■ Aim of the exercise: The answer should be every line below, repeated exactly, with the images left out.

■ Records contained in a dataset:
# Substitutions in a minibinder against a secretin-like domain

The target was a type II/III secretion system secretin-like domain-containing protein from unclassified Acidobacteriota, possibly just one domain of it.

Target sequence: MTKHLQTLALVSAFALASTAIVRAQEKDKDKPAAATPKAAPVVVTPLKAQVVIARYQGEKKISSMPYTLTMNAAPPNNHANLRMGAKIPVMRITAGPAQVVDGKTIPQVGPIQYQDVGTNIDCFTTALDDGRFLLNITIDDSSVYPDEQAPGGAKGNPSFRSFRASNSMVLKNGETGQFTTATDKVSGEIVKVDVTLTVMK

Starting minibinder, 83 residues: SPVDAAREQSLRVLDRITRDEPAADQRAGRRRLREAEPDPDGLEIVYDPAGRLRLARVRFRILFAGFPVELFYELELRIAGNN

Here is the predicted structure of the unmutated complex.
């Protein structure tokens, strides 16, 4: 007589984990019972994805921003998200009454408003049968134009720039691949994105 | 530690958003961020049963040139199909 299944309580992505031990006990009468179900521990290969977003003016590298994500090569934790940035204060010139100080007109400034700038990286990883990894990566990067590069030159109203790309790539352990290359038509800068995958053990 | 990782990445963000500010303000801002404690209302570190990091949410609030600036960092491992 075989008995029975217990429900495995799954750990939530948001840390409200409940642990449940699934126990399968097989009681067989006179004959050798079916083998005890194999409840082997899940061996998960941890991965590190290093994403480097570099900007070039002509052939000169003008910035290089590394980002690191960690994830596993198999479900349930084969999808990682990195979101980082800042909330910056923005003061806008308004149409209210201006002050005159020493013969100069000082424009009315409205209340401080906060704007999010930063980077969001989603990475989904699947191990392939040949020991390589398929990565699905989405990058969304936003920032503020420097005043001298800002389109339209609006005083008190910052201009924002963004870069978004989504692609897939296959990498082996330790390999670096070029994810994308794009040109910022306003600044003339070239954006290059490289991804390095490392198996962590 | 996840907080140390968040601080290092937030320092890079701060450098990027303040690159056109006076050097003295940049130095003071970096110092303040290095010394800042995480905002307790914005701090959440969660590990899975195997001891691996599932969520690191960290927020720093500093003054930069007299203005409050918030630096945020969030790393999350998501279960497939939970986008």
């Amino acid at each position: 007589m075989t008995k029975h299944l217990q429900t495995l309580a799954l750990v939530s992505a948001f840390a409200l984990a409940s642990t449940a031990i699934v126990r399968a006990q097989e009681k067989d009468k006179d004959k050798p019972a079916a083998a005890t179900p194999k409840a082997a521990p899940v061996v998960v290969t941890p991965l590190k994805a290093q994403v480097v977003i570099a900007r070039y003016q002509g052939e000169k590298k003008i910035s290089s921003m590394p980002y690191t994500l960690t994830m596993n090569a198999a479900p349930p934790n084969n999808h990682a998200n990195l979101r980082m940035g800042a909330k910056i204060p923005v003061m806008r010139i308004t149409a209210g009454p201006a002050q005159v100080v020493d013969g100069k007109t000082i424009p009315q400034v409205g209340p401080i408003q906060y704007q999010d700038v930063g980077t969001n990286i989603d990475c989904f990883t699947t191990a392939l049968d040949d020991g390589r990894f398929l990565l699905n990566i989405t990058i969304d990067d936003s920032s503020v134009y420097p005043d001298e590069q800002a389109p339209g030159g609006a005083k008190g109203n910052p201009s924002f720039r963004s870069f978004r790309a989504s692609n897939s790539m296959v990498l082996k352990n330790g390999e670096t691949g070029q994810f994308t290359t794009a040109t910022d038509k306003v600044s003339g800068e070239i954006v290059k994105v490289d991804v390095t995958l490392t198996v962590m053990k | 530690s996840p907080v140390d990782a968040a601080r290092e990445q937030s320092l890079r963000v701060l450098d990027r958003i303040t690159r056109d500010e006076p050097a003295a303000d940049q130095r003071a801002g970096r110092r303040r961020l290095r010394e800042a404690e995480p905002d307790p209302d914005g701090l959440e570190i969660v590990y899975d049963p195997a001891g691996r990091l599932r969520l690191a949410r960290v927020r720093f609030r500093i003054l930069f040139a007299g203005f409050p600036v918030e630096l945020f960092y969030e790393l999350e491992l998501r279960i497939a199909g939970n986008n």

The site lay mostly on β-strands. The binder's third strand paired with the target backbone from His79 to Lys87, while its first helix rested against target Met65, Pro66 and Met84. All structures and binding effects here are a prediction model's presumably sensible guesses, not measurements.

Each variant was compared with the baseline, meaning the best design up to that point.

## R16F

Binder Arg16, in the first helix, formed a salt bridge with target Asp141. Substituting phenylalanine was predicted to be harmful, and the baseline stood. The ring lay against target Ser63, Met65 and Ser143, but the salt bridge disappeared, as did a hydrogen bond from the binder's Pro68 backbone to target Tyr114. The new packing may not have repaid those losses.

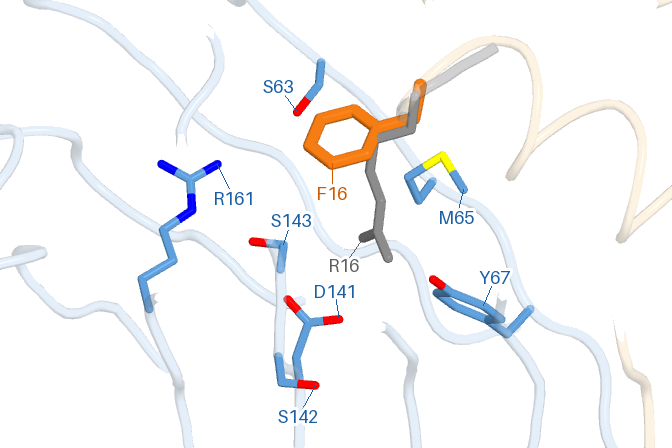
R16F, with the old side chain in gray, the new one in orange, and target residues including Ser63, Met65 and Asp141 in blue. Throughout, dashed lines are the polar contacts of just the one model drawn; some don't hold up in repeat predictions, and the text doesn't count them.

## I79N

■ Task solution:
# Substitutions in a minibinder against a secretin-like domain

The target was a type II/III secretion system secretin-like domain-containing protein from unclassified Acidobacteriota, possibly just one domain of it.

Target sequence: MTKHLQTLALVSAFALASTAIVRAQEKDKDKPAAATPKAAPVVVTPLKAQVVIARYQGEKKISSMPYTLTMNAAPPNNHANLRMGAKIPVMRITAGPAQVVDGKTIPQVGPIQYQDVGTNIDCFTTALDDGRFLLNITIDDSSVYPDEQAPGGAKGNPSFRSFRASNSMVLKNGETGQFTTATDKVSGEIVKVDVTLTVMK

Starting minibinder, 83 residues: SPVDAAREQSLRVLDRITRDEPAADQRAGRRRLREAEPDPDGLEIVYDPAGRLRLARVRFRILFAGFPVELFYELELRIAGNN

Here is the predicted structure of the unmutated complex.
């Protein structure tokens, strides 16, 4: 007589984990019972994805921003998200009454408003049968134009720039691949994105 | 530690958003961020049963040139199909 299944309580992505031990006990009468179900521990290969977003003016590298994500090569934790940035204060010139100080007109400034700038990286990883990894990566990067590069030159109203790309790539352990290359038509800068995958053990 | 990782990445963000500010303000801002404690209302570190990091949410609030600036960092491992 075989008995029975217990429900495995799954750990939530948001840390409200409940642990449940699934126990399968097989009681067989006179004959050798079916083998005890194999409840082997899940061996998960941890991965590190290093994403480097570099900007070039002509052939000169003008910035290089590394980002690191960690994830596993198999479900349930084969999808990682990195979101980082800042909330910056923005003061806008308004149409209210201006002050005159020493013969100069000082424009009315409205209340401080906060704007999010930063980077969001989603990475989904699947191990392939040949020991390589398929990565699905989405990058969304936003920032503020420097005043001298800002389109339209609006005083008190910052201009924002963004870069978004989504692609897939296959990498082996330790390999670096070029994810994308794009040109910022306003600044003339070239954006290059490289991804390095490392198996962590 | 996840907080140390968040601080290092937030320092890079701060450098990027303040690159056109006076050097003295940049130095003071970096110092303040290095010394800042995480905002307790914005701090959440969660590990899975195997001891691996599932969520690191960290927020720093500093003054930069007299203005409050918030630096945020969030790393999350998501279960497939939970986008």
């Amino acid at each position: 007589m075989t008995k029975h299944l217990q429900t495995l309580a799954l750990v939530s992505a948001f840390a409200l984990a409940s642990t449940a031990i699934v126990r399968a006990q097989e009681k067989d009468k006179d004959k050798p019972a079916a083998a005890t179900p194999k409840a082997a521990p899940v061996v998960v290969t941890p991965l590190k994805a290093q994403v480097v977003i570099a900007r070039y003016q002509g052939e000169k590298k003008i910035s290089s921003m590394p980002y690191t994500l960690t994830m596993n090569a198999a479900p349930p934790n084969n999808h990682a998200n990195l979101r980082m940035g800042a909330k910056i204060p923005v003061m806008r010139i308004t149409a209210g009454p201006a002050q005159v100080v020493d013969g100069k007109t000082i424009p009315q400034v409205g209340p401080i408003q906060y704007q999010d700038v930063g980077t969001n990286i989603d990475c989904f990883t699947t191990a392939l049968d040949d020991g390589r990894f398929l990565l699905n990566i989405t990058i969304d990067d936003s920032s503020v134009y420097p005043d001298e590069q800002a389109p339209g030159g609006a005083k008190g109203n910052p201009s924002f720039r963004s870069f978004r790309a989504s692609n897939s790539m296959v990498l082996k352990n330790g390999e670096t691949g070029q994810f994308t290359t794009a040109t910022d038509k306003v600044s003339g800068e070239i954006v290059k994105v490289d991804v390095t995958l490392t198996v962590m053990k | 530690s996840p907080v140390d990782a968040a601080r290092e990445q937030s320092l890079r963000v701060l450098d990027r958003i303040t690159r056109d500010e006076p050097a003295a303000d940049q130095r003071a801002g970096r110092r303040r961020l290095r010394e800042a404690e995480p905002d307790p209302d914005g701090l959440e570190i969660v590990y899975d049963p195997a001891g691996r990091l599932r969520l690191a949410r960290v927020r720093f609030r500093i003054l930069f040139a007299g203005f409050p600036v918030e630096l945020f960092y969030e790393l999350e491992l998501r279960i497939a199909g939970n986008n």

The site lay mostly on β-strands. The binder's third strand paired with the target backbone from His79 to Lys87, while its first helix rested against target Met65, Pro66 and Met84. All structures and binding effects here are a prediction model's presumably sensible guesses, not measurements.

Each variant was compared with the baseline, meaning the best design up to that point.

## R16F

Binder Arg16, in the first helix, formed a salt bridge with target Asp141. Substituting phenylalanine was predicted to be harmful, and the baseline stood. The ring lay against target Ser63, Met65 and Ser143, but the salt bridge disappeared, as did a hydrogen bond from the binder's Pro68 backbone to target Tyr114. The new packing may not have repaid those losses.

R16F, with the old side chain in gray, the new one in orange, and target residues including Ser63, Met65 and Asp141 in blue. Throughout, dashed lines are the polar contacts of just the one model drawn; some don't hold up in repeat predictions, and the text doesn't count them.

## I79N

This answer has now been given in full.